Саломеев заслушался. В его голове как вихрь пронеслись дивные картины блестящей политической карьеры: цилиндр и трость, роскошный экипаж, кабинет с телефоном и пальмой, секретарь, говорящий на трех языках, высочайшие приемы, рауты в посольствах, интервью газетчикам.
– Так вы принимаете должность? – лукаво блестя глазами, спросил Викентий Викентиевич.
Счастливый парламентарий не сразу спустился с небес. Он еще сколько-то смотрел на собеседника, не слыша его вопроса.
Наконец Саломеев заставил себя сосредоточиться. Он пожал плечами и скромно ответил:
– Ну что ж… я право… если вы находите возможным… я взялся бы… – Но тут же хватился: – Впрочем, понимаю, от меня потребуется известная благодарность…

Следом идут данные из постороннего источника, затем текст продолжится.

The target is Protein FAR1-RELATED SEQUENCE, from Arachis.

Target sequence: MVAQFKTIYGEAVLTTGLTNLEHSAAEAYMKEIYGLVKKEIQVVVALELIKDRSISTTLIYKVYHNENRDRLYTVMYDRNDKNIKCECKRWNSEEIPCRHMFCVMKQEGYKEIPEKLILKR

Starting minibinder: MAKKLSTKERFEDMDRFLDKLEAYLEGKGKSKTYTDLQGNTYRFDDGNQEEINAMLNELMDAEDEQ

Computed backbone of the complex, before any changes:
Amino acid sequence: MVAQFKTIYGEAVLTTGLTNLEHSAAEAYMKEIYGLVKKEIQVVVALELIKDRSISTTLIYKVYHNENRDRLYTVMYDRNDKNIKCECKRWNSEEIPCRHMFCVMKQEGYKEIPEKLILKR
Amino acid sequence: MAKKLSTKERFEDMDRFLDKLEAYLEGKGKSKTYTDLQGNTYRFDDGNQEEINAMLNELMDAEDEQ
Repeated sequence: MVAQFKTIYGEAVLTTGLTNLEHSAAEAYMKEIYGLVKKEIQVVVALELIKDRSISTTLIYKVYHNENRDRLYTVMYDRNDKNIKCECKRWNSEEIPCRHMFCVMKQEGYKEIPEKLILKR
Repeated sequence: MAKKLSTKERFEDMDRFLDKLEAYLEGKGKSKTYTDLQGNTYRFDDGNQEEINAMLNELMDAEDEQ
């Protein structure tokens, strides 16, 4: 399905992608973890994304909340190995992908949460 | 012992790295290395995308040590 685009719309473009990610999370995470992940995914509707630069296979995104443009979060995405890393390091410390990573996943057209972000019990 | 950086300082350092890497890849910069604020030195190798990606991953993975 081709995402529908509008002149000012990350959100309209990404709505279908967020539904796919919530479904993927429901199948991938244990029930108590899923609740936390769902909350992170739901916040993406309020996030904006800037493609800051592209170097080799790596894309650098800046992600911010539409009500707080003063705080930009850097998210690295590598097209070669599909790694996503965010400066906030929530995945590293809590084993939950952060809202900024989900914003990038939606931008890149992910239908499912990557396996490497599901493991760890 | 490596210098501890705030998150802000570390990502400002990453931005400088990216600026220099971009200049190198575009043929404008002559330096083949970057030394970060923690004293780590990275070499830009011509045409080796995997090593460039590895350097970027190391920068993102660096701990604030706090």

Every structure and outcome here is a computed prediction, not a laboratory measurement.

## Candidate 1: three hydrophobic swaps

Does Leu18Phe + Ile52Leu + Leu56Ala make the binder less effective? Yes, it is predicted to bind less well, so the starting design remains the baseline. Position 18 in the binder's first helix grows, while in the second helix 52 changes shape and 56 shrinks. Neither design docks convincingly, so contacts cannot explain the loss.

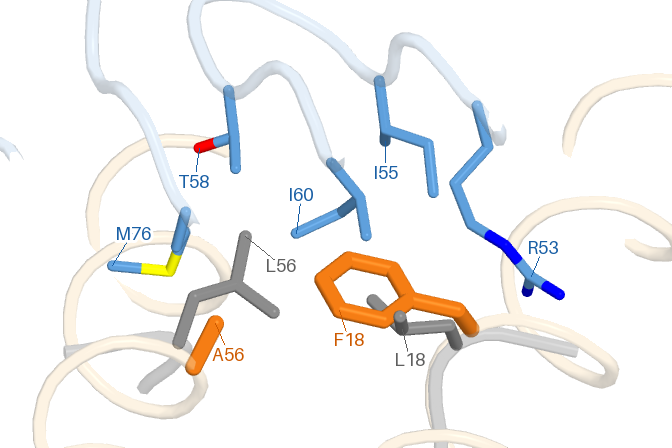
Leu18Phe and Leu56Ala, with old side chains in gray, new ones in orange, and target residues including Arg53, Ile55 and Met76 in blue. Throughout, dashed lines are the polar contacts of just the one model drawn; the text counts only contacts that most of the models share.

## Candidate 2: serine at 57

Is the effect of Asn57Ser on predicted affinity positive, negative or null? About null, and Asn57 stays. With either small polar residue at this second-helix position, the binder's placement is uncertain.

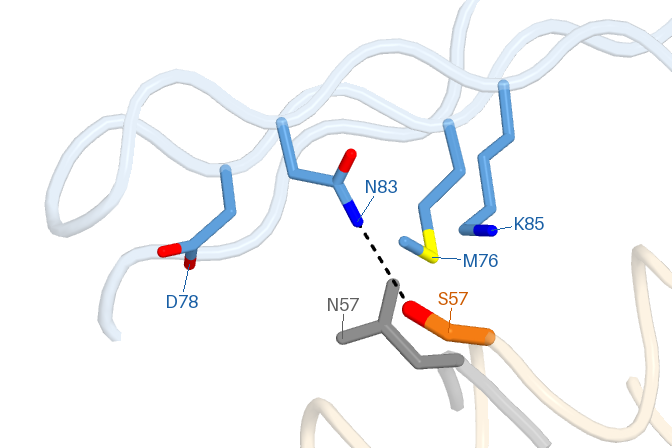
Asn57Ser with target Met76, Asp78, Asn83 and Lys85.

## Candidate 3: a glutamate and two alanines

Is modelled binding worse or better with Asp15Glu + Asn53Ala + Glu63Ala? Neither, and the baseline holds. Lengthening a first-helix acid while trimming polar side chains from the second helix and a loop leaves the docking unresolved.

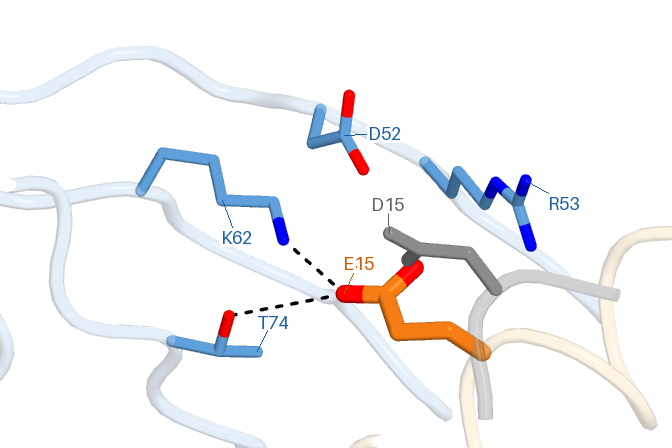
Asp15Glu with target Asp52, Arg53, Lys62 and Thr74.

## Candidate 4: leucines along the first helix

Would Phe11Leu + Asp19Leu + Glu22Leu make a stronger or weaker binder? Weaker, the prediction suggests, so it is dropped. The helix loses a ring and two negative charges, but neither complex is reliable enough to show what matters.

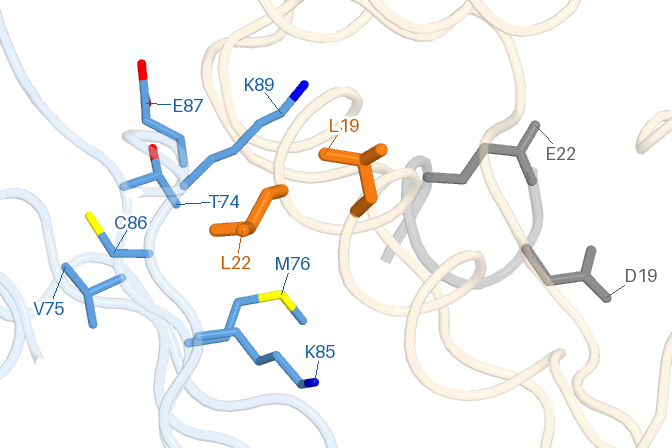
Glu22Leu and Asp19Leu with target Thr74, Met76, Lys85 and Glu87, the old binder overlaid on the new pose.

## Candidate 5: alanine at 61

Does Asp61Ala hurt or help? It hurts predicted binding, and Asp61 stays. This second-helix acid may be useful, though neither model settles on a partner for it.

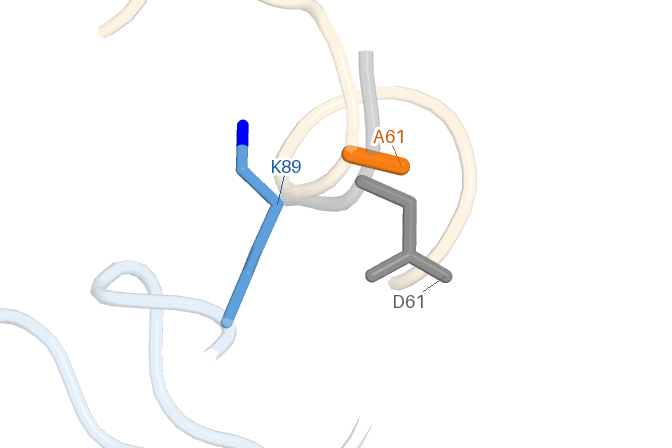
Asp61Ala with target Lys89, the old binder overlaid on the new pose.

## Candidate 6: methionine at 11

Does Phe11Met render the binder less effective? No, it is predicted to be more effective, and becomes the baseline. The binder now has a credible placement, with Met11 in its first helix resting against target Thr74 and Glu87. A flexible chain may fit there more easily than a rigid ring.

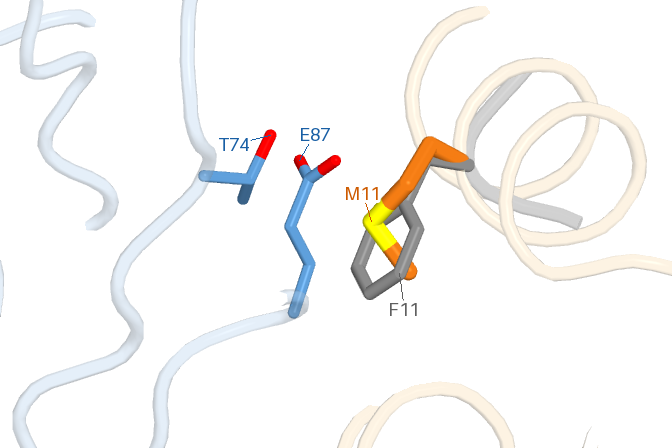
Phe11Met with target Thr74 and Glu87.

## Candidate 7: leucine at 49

– Не более обременительная, чем теперь. Надеюсь, достижение вами политических высот не помешает нашему сотрудничеству быть по-прежнему добрым и взаимополезным?

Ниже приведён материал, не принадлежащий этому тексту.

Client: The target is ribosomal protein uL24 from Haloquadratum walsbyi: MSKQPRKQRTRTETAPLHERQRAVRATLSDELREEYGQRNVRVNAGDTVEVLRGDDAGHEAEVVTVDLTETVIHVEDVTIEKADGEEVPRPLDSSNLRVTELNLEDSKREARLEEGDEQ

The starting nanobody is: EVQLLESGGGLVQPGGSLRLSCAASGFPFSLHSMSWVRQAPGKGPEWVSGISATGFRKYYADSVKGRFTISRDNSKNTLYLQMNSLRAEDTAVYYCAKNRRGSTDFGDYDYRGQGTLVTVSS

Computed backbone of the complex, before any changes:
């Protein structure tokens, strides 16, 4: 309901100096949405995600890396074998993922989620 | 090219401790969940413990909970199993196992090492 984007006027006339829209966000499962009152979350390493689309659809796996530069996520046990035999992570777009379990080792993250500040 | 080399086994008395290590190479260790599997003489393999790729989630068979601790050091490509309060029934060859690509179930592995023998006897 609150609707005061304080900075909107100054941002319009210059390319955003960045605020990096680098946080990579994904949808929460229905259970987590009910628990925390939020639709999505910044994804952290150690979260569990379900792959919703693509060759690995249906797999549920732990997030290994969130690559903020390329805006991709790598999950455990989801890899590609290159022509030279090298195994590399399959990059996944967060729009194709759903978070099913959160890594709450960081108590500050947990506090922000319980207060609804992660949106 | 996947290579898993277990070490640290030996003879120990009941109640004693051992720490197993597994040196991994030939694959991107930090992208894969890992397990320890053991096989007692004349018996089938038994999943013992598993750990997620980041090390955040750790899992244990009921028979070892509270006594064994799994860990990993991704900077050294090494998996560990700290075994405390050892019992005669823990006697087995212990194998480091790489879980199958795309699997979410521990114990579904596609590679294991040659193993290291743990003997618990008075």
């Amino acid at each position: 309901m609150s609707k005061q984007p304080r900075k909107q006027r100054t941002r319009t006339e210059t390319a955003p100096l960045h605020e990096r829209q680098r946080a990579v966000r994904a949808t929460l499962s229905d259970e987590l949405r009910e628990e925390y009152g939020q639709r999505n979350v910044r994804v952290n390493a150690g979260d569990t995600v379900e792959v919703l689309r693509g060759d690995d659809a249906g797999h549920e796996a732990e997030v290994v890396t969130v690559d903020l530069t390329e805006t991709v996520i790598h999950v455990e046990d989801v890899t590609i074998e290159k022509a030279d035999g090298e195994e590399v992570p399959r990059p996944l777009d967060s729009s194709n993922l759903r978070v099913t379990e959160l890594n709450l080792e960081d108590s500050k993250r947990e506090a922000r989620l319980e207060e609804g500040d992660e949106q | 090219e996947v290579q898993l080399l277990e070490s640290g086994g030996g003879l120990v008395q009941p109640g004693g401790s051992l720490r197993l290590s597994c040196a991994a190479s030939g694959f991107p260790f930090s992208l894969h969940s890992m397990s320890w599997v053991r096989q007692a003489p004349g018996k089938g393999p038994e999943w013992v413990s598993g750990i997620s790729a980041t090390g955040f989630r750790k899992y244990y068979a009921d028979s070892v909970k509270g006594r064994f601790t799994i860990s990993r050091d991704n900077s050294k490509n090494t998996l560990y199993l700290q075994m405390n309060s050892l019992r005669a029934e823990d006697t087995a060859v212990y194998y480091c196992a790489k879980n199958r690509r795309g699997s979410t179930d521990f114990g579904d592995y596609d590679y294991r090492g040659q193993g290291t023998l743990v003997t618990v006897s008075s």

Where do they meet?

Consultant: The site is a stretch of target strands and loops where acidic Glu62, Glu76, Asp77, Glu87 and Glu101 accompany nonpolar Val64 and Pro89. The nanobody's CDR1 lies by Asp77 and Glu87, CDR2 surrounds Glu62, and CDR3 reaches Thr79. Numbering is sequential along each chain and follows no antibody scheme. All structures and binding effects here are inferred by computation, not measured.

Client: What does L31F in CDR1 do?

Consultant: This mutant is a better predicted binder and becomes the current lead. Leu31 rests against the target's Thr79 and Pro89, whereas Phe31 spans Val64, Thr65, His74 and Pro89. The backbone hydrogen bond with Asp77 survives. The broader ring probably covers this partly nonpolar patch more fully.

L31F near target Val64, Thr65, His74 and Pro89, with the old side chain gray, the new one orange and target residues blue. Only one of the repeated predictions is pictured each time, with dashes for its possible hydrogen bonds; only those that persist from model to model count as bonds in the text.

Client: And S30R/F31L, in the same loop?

– Разумеется, нет! – поспешил заверить чиновника обрадованный легкими условиями сделки Саломеев.
– Но только вот что… – посерьезнел Викентий Викентиевич. – Видите ли… У меня к вам сразу просьба.
– Да?.. – насторожился Саломеев.
– Надеюсь, не особенно трудоемкая для вас. Это как раз в счет вашей благодарности. – Викентий Викентиевич улыбнулся. – Известно, что в революционной среде существует довольно жестокий, но истинно справедливый порядок: с предателями, провокаторами, если таковые обнаруживаются, у вас не церемонятся – не делают иначе мировой, как снявши шкуру с них долой. Не так ли?
– Случается иногда, – согласился Саломеев с тревогой в голосе: ему пришло в голову, что речь идет о нем самом.
– Прекрасно, – удовлетворенно сказал чиновник, будто они говорили о полезности поощрения сладким хорошо успевающих гимназистов. – Нам известно, что у вас в организации состоял участник под кличкой Старик.
Саломеев согласно кивнул головой.
– Также нам известно, что этот Старик устранился от участия, то есть, можно сказать, предал революцию. Это правда?
– Я бы не сказал, что предал, – отвечал Саломеев, не понимая, к чему клонит Викентий Викентиевич. – Он, в сущности, ничего о нас не знал. Да мы никогда и не принимали его за надежного, равного нам… Ни в какие важные секреты не посвящали. Вот другая наша бывшая соратница, ныне покойная, та, пожалуй, да… можно сказать, предала, когда стала со Стариком сожительствовать и прекратила участвовать в кружке. Но мы не были к ней в претензиях: это же дело семейное, любовное…
– Да вы либерал! Гуманист! Я окончательно убеждаюсь, что вам самое место быть народным представителем. Считайте, вы уже в Думе. Но только вот что вам необходимо прежде сделать, – безапелляционным тоном произнес Викентий Викентиевич, – этот Старик должен понести предельно жестокую кару, какую у вас принято применять к самым злостным провокаторам и изменникам. Вы понимаете меня? Итак, условимся: Старик у праотцев, вы – в парламенте.